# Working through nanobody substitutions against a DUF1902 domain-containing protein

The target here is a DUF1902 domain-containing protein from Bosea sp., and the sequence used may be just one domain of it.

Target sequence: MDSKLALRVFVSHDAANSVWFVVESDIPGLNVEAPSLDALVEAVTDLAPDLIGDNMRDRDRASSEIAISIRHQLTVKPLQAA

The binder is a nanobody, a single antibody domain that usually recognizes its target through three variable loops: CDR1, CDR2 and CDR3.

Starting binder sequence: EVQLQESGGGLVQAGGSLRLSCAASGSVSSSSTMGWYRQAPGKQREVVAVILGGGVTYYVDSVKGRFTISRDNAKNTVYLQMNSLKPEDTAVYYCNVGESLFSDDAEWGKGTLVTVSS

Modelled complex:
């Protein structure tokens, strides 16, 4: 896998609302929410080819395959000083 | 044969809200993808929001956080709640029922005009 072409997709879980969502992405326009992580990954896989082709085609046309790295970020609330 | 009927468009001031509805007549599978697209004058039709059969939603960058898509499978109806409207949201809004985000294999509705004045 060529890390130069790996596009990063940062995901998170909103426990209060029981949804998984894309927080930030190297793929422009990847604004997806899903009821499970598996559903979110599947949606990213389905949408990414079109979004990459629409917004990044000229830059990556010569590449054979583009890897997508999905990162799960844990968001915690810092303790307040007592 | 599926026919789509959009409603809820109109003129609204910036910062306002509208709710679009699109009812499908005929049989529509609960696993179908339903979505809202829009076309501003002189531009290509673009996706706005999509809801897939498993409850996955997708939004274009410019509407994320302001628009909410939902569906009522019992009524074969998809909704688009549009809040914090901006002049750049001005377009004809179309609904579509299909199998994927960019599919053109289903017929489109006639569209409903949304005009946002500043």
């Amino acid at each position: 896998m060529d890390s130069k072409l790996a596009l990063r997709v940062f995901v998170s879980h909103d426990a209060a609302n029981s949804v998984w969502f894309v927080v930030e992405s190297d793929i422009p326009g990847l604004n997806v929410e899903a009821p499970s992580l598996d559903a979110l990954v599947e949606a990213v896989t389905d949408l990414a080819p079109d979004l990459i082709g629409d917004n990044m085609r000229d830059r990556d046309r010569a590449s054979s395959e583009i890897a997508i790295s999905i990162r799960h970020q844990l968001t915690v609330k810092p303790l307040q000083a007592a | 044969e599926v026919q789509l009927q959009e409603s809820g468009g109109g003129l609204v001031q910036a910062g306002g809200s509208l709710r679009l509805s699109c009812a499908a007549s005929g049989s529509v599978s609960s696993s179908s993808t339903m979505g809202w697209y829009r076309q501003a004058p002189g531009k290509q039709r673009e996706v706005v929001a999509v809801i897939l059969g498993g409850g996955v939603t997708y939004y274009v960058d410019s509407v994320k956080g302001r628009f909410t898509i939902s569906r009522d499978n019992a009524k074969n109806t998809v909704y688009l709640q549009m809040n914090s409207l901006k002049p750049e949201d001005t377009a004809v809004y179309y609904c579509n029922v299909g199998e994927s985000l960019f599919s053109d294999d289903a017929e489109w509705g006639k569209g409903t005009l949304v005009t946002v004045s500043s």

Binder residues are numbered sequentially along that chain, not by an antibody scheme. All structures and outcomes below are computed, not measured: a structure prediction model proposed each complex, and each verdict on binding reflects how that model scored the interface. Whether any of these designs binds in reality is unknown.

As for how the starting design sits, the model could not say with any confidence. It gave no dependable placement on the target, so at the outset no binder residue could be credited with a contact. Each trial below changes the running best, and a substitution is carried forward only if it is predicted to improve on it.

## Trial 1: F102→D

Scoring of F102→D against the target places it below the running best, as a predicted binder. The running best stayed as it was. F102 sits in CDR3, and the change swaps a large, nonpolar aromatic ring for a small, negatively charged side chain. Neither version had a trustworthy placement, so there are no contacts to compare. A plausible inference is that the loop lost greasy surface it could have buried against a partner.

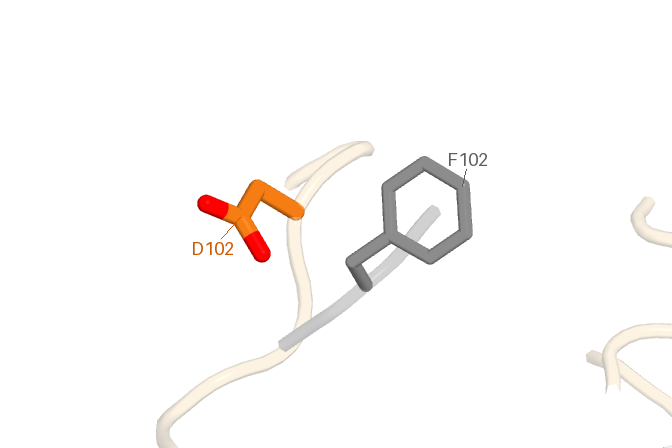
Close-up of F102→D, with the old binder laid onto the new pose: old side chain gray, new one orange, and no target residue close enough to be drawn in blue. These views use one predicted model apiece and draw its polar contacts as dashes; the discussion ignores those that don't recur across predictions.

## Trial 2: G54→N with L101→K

---

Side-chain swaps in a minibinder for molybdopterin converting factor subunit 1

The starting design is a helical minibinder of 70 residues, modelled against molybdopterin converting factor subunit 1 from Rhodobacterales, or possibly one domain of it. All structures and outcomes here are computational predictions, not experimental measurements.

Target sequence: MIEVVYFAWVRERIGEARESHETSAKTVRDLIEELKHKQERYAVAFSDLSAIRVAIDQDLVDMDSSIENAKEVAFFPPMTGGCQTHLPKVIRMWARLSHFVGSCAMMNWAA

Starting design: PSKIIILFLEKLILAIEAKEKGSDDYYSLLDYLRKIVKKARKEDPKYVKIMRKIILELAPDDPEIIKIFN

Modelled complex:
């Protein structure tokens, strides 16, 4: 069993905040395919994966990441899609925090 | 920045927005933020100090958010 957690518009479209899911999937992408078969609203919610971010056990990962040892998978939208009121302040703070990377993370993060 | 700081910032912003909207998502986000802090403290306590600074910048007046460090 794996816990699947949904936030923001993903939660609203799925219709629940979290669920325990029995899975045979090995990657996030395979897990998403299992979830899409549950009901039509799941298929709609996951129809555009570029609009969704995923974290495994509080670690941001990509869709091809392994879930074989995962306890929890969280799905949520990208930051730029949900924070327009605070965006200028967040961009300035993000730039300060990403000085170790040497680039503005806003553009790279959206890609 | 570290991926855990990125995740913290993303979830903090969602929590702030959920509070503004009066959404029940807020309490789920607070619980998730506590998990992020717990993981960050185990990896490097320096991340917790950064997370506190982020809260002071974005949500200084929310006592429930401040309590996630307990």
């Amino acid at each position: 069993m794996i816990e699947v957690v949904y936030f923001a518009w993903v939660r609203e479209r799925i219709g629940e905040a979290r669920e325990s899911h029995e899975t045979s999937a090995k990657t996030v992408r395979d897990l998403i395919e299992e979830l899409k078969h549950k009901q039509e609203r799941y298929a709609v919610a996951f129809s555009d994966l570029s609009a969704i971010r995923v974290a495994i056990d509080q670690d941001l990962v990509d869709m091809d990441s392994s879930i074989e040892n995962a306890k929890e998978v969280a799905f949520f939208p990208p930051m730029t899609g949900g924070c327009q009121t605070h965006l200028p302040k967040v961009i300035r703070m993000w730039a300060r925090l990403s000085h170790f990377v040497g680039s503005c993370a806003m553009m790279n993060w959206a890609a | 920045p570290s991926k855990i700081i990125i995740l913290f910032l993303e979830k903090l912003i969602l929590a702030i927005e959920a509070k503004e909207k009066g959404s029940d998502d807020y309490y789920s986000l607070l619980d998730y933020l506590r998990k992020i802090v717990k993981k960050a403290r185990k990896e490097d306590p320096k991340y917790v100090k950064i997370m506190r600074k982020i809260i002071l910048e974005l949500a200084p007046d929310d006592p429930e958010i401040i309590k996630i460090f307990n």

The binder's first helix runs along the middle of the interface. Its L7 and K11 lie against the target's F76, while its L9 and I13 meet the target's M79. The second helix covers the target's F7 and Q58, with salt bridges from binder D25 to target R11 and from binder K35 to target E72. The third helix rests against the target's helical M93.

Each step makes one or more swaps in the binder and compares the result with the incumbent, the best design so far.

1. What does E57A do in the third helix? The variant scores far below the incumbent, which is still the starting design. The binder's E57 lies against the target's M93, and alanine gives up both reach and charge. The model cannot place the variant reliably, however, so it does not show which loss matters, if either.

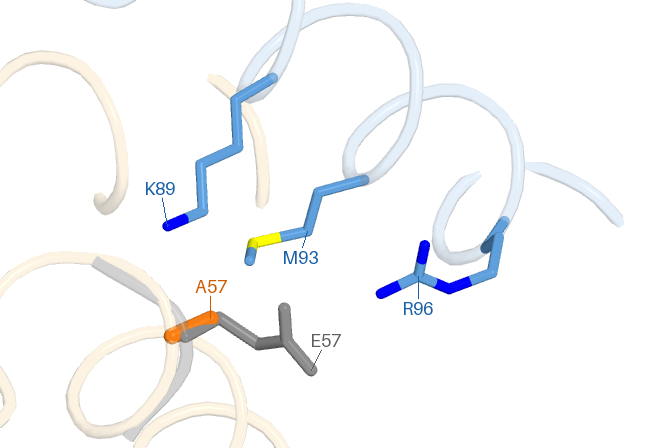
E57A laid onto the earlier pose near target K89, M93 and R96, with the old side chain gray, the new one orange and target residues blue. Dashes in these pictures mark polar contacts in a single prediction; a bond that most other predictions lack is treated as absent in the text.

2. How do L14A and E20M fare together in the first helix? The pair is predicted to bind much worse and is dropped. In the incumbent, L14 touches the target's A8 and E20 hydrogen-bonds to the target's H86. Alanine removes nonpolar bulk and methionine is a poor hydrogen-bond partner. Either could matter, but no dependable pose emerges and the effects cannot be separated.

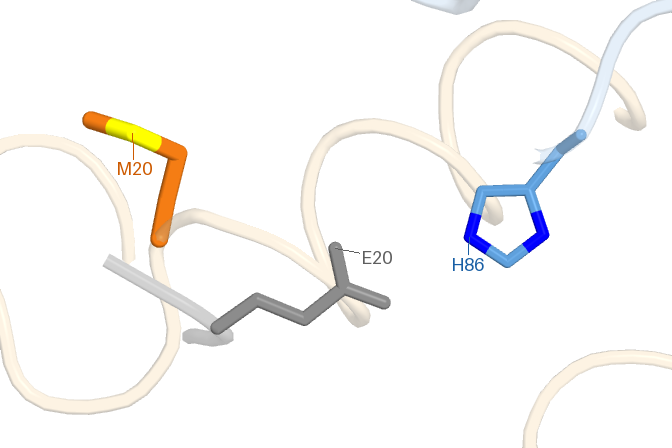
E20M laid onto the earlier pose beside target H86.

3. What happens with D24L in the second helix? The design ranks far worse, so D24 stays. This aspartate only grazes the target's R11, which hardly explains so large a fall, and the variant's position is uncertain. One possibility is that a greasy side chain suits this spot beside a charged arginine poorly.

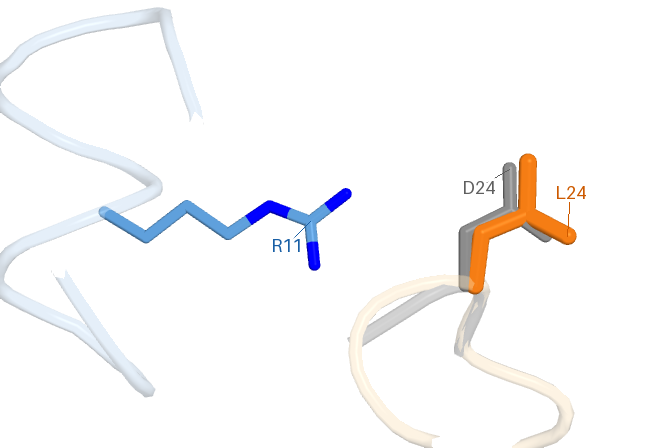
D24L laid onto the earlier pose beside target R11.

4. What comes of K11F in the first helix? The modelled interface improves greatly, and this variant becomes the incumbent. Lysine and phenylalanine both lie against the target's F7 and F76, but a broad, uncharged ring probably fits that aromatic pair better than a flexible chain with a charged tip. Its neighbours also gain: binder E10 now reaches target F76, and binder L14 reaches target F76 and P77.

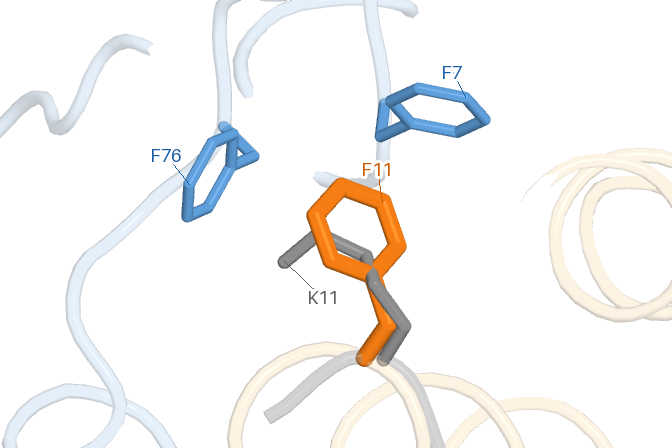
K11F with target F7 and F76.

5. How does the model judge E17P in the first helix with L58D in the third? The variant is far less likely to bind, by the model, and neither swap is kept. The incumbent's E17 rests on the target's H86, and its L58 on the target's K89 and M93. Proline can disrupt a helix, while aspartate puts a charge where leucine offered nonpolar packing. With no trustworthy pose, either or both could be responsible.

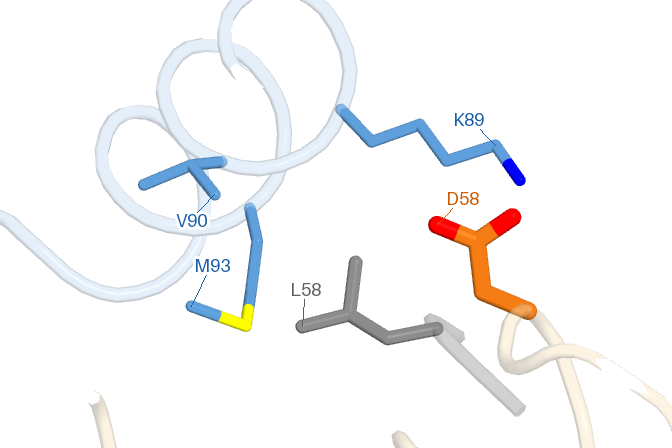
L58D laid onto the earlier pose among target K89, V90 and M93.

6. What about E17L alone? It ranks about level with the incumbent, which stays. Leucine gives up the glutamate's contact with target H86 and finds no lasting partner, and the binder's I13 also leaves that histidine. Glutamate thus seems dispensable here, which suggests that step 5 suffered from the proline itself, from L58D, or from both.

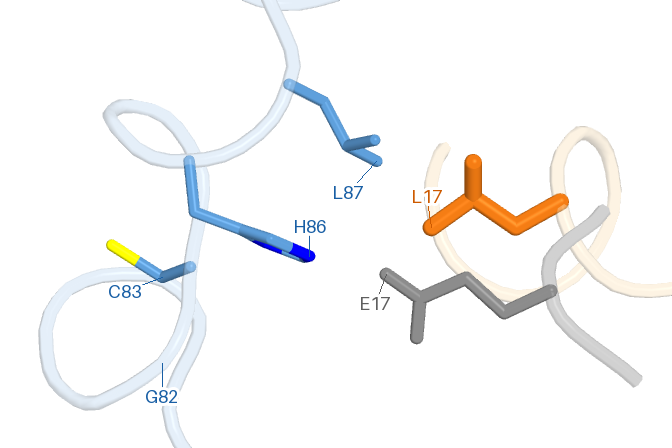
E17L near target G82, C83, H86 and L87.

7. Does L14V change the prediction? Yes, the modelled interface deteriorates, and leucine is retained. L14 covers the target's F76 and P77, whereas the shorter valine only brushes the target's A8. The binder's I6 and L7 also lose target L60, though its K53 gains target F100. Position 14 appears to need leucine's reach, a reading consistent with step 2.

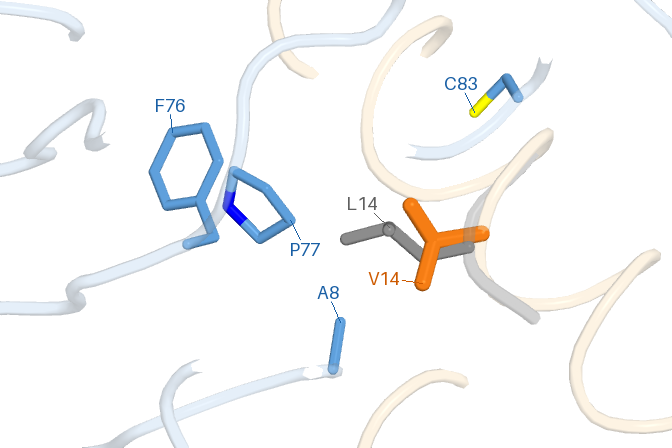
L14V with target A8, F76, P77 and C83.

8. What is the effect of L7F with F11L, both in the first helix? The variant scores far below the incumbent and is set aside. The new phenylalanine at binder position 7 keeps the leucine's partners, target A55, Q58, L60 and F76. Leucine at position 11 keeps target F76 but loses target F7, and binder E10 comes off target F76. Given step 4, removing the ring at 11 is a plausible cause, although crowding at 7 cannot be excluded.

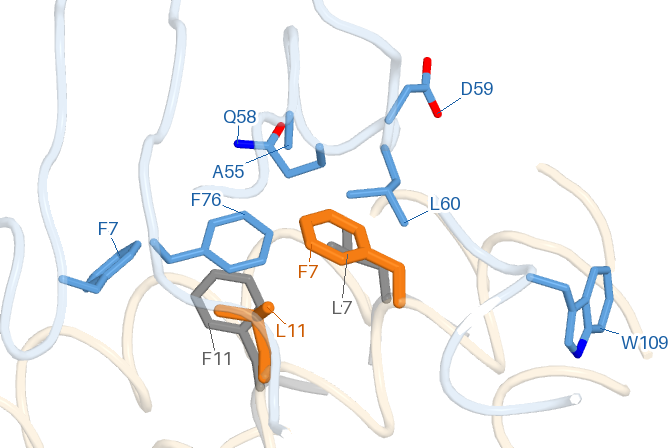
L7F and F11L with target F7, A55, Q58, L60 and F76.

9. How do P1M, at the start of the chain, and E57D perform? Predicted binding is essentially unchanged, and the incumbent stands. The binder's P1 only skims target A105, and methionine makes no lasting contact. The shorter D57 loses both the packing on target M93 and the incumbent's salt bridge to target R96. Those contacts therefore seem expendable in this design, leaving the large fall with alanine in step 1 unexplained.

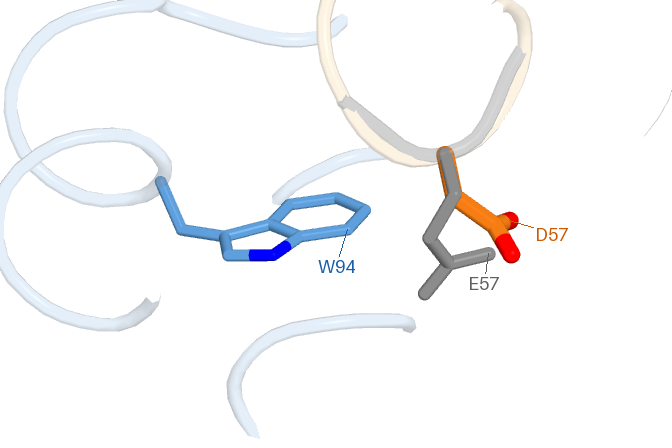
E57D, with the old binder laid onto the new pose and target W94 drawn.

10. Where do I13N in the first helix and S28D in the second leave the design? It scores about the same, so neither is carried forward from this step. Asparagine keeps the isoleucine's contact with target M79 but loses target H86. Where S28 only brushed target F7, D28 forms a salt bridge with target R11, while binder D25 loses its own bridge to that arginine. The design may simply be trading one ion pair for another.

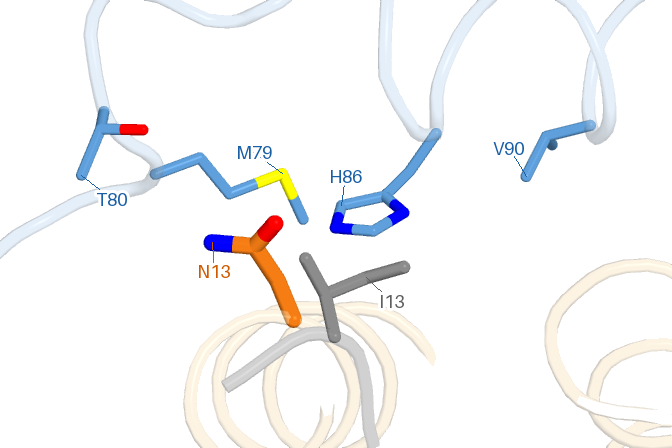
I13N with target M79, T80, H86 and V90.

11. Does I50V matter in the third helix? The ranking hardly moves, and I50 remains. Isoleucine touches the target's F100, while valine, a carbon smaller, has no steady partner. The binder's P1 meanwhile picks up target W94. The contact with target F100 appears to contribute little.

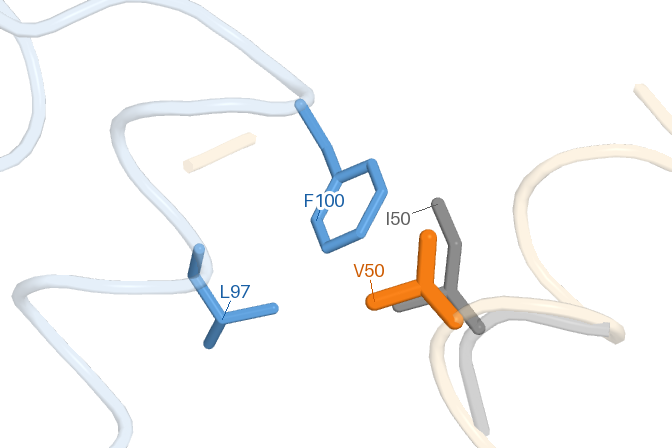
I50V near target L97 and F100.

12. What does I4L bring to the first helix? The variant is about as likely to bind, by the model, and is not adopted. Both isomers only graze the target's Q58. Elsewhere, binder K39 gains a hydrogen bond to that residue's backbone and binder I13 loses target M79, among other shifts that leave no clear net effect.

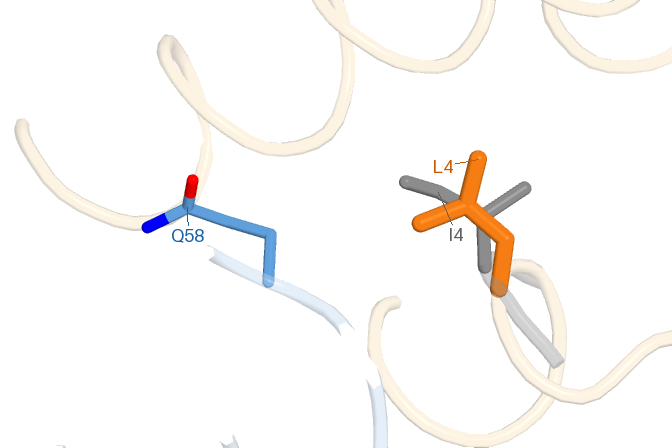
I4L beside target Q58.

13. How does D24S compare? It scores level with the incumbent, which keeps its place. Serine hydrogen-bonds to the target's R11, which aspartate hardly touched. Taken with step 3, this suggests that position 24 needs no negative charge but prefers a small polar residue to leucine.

(EXERCISE REQUIREMENTS):
Please filter the data down to the lines containing the word "running".

(YOUR RESPONSE):
As for how the starting design sits, the model could not say with any confidence. It gave no dependable placement on the target, so at the outset no binder residue could be credited with a contact. Each trial below changes the running best, and a substitution is carried forward only if it is predicted to improve on it.
Scoring of F102→D against the target places it below the running best, as a predicted binder. The running best stayed as it was. F102 sits in CDR3, and the change swaps a large, nonpolar aromatic ring for a small, negatively charged side chain. Neither version had a trustworthy placement, so there are no contacts to compare. A plausible inference is that the loop lost greasy surface it could have buried against a partner.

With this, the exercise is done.